Pak Munir baru saja datang dari kota. Ia ditugaskan di desa Karangan. Sebagai guru muda, ia beberapa kali mengalami perpindahan tugas. Pertama bertugas di daerah transmigrasi.
Hampir satu lustrum, ia disana. Sampai akhirnya sekolahnya di demo masyarakat karena guru-gurunya pulang kampung di saat liburan.
Bukan salah guru yang bertugas di kampung itu, karena libur sebulan penuh itu ketetapan Pemerintah. "Kalau sekolah lain libur, ya kita juga libur. Masa sekolah kita saja yang turun?." Kata Pak Beno berseloroh.

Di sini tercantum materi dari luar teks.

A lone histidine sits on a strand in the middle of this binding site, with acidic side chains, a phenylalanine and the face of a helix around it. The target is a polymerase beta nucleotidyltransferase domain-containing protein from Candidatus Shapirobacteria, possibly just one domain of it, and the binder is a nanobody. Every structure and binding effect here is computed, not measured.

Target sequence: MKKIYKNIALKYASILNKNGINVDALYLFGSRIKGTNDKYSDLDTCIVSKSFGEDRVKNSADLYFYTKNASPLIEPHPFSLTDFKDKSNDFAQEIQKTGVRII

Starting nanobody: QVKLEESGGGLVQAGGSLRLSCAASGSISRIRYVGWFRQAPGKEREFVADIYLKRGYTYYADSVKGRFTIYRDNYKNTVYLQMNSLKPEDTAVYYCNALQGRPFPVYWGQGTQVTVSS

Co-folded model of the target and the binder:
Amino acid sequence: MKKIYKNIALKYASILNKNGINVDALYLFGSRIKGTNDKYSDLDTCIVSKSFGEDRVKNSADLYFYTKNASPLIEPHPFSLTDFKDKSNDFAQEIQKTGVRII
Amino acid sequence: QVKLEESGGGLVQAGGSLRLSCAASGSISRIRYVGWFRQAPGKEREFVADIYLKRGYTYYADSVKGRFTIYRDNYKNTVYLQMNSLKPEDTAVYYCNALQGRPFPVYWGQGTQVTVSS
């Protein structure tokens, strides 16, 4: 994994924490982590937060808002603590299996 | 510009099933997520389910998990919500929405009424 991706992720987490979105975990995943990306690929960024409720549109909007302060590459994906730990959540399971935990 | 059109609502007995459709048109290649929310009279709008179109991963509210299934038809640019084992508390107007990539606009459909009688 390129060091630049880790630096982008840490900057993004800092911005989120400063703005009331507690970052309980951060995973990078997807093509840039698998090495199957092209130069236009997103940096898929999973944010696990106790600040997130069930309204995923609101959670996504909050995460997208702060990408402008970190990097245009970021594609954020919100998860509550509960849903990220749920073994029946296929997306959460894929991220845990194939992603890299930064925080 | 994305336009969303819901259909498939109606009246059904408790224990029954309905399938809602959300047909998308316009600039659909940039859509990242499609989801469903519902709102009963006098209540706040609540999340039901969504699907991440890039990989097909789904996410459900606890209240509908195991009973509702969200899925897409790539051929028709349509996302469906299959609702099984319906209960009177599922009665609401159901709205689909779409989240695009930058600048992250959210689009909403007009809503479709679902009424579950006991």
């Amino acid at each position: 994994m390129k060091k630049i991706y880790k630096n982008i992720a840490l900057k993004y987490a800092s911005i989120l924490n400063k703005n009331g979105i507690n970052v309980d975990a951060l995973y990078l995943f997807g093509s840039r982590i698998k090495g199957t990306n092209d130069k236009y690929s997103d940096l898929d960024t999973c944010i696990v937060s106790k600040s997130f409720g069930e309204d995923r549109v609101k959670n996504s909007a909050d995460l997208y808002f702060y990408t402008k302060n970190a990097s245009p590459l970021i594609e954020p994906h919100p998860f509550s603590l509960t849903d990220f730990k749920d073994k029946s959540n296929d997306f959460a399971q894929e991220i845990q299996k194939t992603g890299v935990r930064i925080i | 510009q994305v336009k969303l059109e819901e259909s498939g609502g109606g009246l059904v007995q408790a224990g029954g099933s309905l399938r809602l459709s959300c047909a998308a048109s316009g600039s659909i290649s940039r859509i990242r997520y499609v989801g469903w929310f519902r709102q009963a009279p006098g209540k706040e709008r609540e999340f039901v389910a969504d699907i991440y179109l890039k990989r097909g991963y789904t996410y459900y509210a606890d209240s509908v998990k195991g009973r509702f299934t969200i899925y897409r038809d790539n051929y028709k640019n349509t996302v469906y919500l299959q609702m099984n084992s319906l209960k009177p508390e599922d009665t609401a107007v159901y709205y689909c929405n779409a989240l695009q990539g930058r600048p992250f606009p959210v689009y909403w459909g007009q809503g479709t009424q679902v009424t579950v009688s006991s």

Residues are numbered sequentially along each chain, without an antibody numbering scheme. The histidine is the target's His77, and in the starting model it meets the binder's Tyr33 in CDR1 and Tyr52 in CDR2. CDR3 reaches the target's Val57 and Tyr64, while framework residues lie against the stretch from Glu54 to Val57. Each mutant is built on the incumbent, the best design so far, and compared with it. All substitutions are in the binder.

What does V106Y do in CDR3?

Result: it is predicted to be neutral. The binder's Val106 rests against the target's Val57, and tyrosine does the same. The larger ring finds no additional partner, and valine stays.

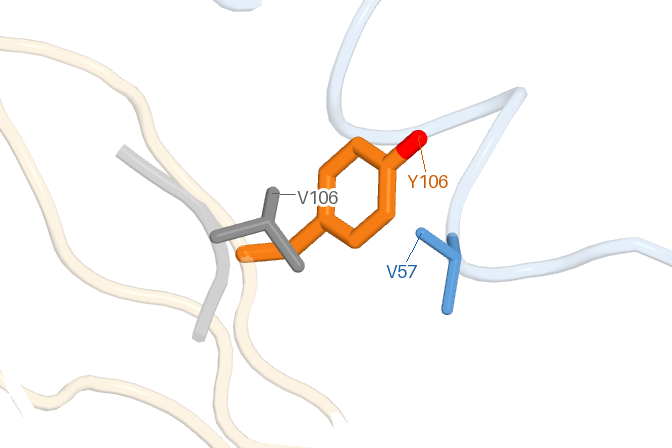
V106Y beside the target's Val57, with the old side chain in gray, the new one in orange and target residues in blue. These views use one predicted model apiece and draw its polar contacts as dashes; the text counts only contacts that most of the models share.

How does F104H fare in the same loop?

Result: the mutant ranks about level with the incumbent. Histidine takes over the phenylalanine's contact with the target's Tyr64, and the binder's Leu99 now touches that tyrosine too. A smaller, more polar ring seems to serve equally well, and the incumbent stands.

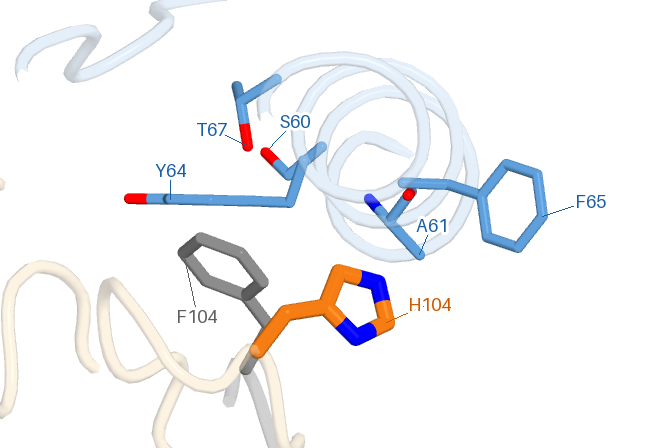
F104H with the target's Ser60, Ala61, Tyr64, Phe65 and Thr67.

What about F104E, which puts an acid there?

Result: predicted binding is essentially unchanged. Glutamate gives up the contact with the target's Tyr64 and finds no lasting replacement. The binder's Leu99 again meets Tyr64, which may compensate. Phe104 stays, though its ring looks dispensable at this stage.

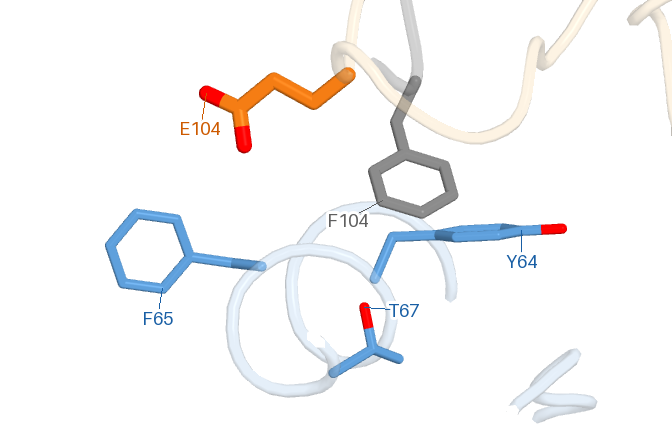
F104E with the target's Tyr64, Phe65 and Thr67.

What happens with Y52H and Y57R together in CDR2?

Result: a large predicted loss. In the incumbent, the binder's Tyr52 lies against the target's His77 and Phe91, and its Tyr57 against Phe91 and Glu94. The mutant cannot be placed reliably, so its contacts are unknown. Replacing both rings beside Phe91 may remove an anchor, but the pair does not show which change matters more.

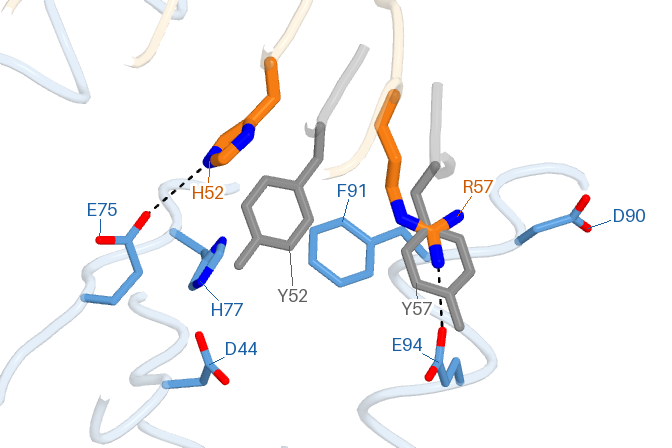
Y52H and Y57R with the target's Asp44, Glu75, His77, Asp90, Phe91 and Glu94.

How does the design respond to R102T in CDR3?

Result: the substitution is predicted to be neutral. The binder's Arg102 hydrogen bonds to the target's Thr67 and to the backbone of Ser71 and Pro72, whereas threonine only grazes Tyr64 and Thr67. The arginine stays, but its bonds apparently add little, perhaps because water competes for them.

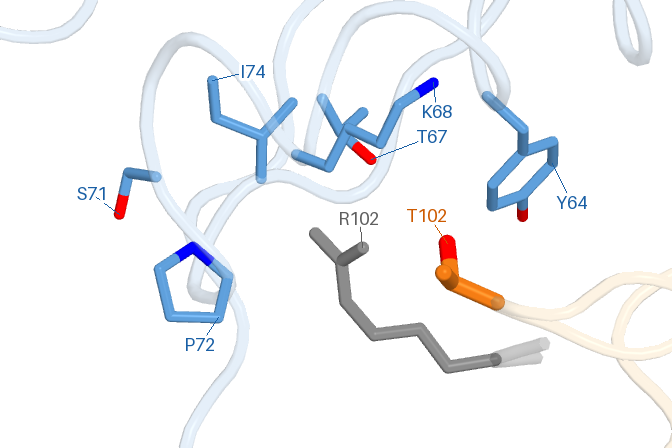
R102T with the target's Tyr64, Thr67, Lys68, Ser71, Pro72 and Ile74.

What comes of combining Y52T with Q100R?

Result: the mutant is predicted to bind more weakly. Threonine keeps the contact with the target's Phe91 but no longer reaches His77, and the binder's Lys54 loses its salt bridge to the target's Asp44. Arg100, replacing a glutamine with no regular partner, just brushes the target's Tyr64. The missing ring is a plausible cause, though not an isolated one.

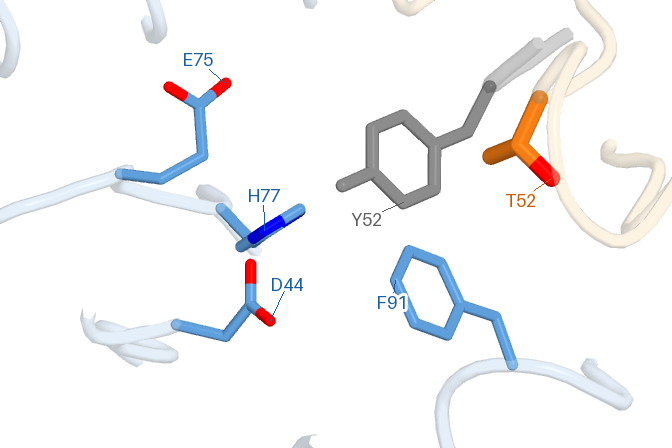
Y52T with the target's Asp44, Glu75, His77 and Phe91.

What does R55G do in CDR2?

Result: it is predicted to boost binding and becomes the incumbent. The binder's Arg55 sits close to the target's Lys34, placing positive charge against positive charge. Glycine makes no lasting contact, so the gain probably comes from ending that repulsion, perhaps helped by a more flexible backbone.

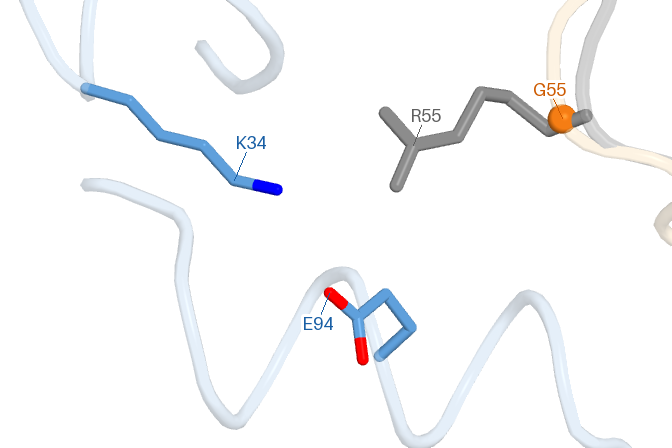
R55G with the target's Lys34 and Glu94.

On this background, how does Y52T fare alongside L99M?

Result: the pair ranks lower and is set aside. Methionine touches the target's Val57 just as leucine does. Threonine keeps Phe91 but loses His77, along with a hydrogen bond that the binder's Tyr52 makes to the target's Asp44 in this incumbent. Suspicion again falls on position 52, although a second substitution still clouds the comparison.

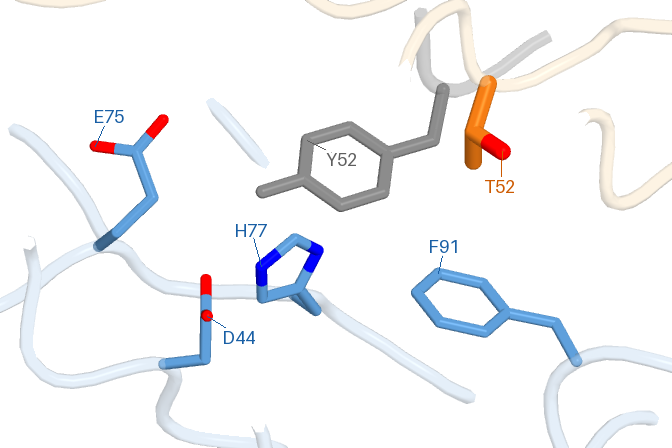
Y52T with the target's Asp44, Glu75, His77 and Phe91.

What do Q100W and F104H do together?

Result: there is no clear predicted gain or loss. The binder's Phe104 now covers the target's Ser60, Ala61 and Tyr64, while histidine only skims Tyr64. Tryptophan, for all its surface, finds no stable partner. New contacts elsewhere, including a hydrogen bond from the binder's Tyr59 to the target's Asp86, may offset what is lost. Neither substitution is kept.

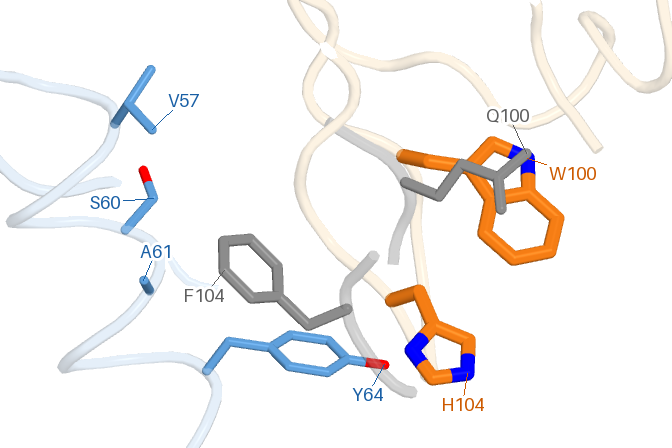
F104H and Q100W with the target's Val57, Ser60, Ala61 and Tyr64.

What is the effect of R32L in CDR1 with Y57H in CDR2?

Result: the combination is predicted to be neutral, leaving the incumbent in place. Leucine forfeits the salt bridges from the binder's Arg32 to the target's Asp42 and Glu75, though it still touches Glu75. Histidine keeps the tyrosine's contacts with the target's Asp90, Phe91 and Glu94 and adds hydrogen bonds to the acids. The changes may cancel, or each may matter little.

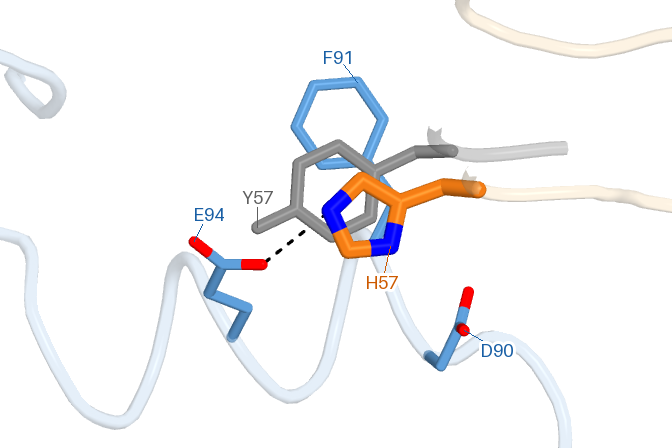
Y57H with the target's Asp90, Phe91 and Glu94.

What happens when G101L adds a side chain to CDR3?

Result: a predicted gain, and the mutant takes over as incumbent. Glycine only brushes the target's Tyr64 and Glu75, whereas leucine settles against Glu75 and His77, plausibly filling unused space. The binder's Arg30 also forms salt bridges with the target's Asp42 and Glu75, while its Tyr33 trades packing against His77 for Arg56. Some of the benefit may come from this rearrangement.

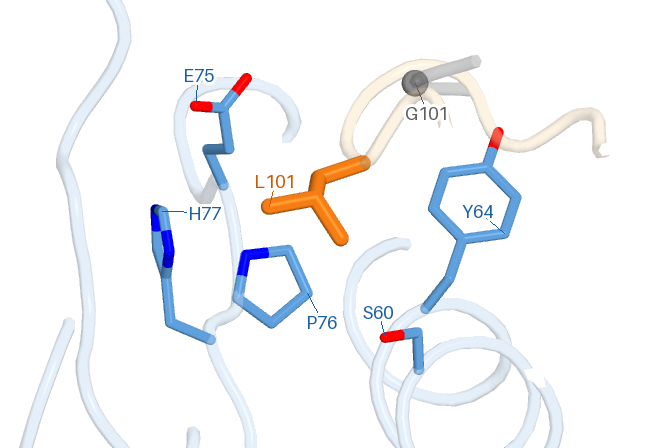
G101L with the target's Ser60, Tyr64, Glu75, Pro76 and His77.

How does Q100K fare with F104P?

Pak Beno merupakan Kepala Sekolah di kampung itu. Ia yang pertama kali didemo masyarakat. Warga kampung mengelilingi sekolah yang dipimpin Pak Beno menggunakan parang panjang dari tawau malaysia.
***
Kejadian itu diceritakan kembali oleh Pak Munir. Ia duduk di hadapan Bu Agus dan Suaminya. Ia mengantarkan selembar surat nota dinas dari Dinas P dan K kecamatan.
Raut wajah Pak Amat dan Suradi yang mendengarkan cerita Pak Munir tampak tegang. "Kok bisa warga masyarakat, memaksa guru tetap mengajar di saat liburan sekolah?". Sela Pak Amat sambil menyeruput secangkir kopi hitam.
"Ya begitulah Pak, akhirnya Pak Beno memutuskan kami semua pindah tugas dari kampung tersebut. Pak Sobri pindah ke Tubaan. Sedangkan Pak Beno ditugaskan ke tunggal bumi, tambah jauh tempat tugasnya bila mau ke kota.
Pak Beno kuatir, sewaktu-waktu nyawa kami jadi terancam. Karena warga bila berdemo menggunakan senjata tajam. Kalau ada setan lewat, bisa mati kami semua.
"Sedangkan saya ditempatkan oleh Kepala Dinas P dan K, di kampung ini. " Jelas Pak Munir. Jarak dari tempat tugas lama hanya sejarak tiga desa.